ユアンと同等の地位に就けば、若くして家を手に入れることができる。しかし、ユアンと同等という部分に問題があった。イリアは見習いの科学者なので、それに生来の天才ではない。生まれた瞬間から、差が生じているとは。イリアはユアンの家を見つつ、溜息をついた。
「凄いです」
「そうかな。個人的な理由で、購入している。それに、滅多に帰っていない。仕事が忙しいと、研究所に泊まっている。だからこの家は、殆ど利用していない。実に勿体ないことだね」
「では、ご両親は……」
「一人暮らしだ」
「えっ! それでしたら……」
「そう、個人用の家だ」
それを聞いたイリアは、目を丸くしてしまう。そして悲鳴に似た叫び声を発し、この一帯で暮らしている者達を驚かせた。突如響き渡った、絹を切り裂いたような声音。勿論、多くの者達が建物の中から飛び出してきた。そして、何が起こったのか口々に尋ねていった。
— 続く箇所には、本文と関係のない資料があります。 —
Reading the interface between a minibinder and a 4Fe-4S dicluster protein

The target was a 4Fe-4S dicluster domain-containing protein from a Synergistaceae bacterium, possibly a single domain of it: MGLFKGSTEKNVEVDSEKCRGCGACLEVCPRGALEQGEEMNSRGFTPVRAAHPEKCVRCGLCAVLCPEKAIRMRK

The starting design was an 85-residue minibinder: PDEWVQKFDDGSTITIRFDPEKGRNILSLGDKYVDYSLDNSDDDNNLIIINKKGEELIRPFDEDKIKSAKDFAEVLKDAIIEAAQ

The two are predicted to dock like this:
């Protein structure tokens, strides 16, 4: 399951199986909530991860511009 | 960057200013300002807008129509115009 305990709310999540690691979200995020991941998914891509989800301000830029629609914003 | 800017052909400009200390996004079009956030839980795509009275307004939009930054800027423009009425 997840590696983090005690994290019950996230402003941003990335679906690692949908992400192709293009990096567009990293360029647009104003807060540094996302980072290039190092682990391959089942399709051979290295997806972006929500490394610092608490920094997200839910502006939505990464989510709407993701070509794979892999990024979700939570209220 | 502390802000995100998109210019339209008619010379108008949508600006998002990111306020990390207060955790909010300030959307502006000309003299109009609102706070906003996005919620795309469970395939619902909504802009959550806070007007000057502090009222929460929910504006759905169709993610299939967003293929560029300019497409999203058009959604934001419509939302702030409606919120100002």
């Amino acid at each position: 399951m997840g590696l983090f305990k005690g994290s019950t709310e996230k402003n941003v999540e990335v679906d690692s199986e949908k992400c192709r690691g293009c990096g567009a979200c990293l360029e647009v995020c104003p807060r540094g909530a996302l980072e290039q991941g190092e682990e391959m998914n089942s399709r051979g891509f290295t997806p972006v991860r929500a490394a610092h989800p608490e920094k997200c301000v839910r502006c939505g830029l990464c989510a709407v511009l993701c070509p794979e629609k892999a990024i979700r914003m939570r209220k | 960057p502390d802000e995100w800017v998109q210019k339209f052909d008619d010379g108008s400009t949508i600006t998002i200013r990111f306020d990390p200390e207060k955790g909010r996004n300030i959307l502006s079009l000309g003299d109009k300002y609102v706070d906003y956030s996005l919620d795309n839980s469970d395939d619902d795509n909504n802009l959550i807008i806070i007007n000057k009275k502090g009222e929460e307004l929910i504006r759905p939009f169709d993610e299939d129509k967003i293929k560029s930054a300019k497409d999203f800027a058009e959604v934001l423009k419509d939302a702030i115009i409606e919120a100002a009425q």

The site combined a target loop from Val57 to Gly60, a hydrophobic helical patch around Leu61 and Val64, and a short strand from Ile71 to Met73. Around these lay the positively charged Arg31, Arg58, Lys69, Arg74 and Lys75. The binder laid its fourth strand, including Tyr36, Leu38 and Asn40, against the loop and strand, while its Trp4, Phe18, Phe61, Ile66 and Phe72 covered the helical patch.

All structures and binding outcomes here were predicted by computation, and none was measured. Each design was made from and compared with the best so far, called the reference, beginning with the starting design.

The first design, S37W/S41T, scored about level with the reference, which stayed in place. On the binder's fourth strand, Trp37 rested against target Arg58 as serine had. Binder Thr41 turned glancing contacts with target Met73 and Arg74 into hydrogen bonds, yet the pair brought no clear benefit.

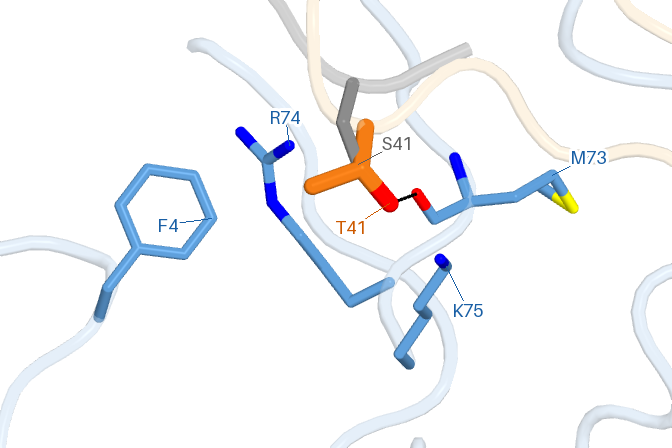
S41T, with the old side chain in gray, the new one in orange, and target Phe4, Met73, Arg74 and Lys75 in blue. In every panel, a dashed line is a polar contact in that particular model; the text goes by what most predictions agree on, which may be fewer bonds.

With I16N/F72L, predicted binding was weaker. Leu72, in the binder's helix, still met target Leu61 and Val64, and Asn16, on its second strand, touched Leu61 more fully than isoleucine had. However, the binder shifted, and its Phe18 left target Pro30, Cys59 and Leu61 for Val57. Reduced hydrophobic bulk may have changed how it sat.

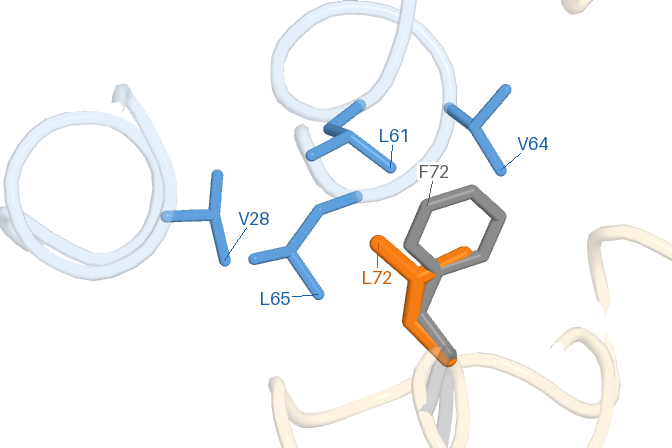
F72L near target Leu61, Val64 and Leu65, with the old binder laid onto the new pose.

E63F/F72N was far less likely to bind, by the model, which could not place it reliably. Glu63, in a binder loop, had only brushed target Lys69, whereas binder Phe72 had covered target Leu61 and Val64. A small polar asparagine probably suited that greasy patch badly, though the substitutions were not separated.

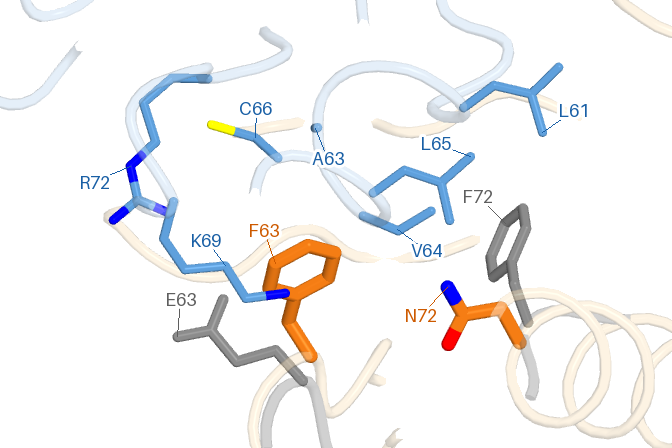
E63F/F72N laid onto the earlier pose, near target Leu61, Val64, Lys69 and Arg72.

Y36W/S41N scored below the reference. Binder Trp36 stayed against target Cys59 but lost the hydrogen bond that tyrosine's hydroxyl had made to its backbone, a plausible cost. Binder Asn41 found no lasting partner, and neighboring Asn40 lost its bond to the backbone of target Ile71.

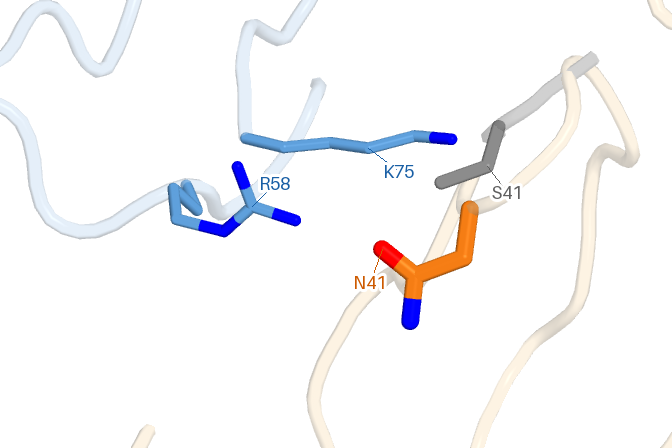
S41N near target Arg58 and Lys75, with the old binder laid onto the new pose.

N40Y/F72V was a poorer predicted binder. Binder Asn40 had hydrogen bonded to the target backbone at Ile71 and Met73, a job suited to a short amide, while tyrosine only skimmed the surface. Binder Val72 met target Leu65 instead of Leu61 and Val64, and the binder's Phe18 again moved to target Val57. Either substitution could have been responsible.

自身の影響で多くの人物が集まってきてしまったことに、イリアは俯き赤面してしまう。見兼ねたユアンは代わりに説明していくが、なかなか信用してくれない。それだけ、悲鳴にインパクトがありすぎたのだ。それにより全員が信用してくれたのは、この後十分も掛かった。
「私、何ということを――」
「日頃の研究より大変だったが、これくらいは慣れている。煩く言ってくる者達よりは、いいものだ」
「私はラドック博士に、必要以上に迷惑を掛けていますね。このようなことで、お手伝いを……」
「大事に、発展はしなかった。だから、気にしなくていい。それより、中に入ろう。立ち話は辛い」
「はい!」
「さあ、中へ」
ユアンの案内で、イリアは建物の中へ入っていく。外観は古めかしい印象を持っていたが、中の雰囲気は異なっていた。落ち着いた色彩で統一されている家具。それにこれはユアンの趣味なのか、花や絵画が飾られている。また綺麗に掃除された床は、陽光を反射し眩しい。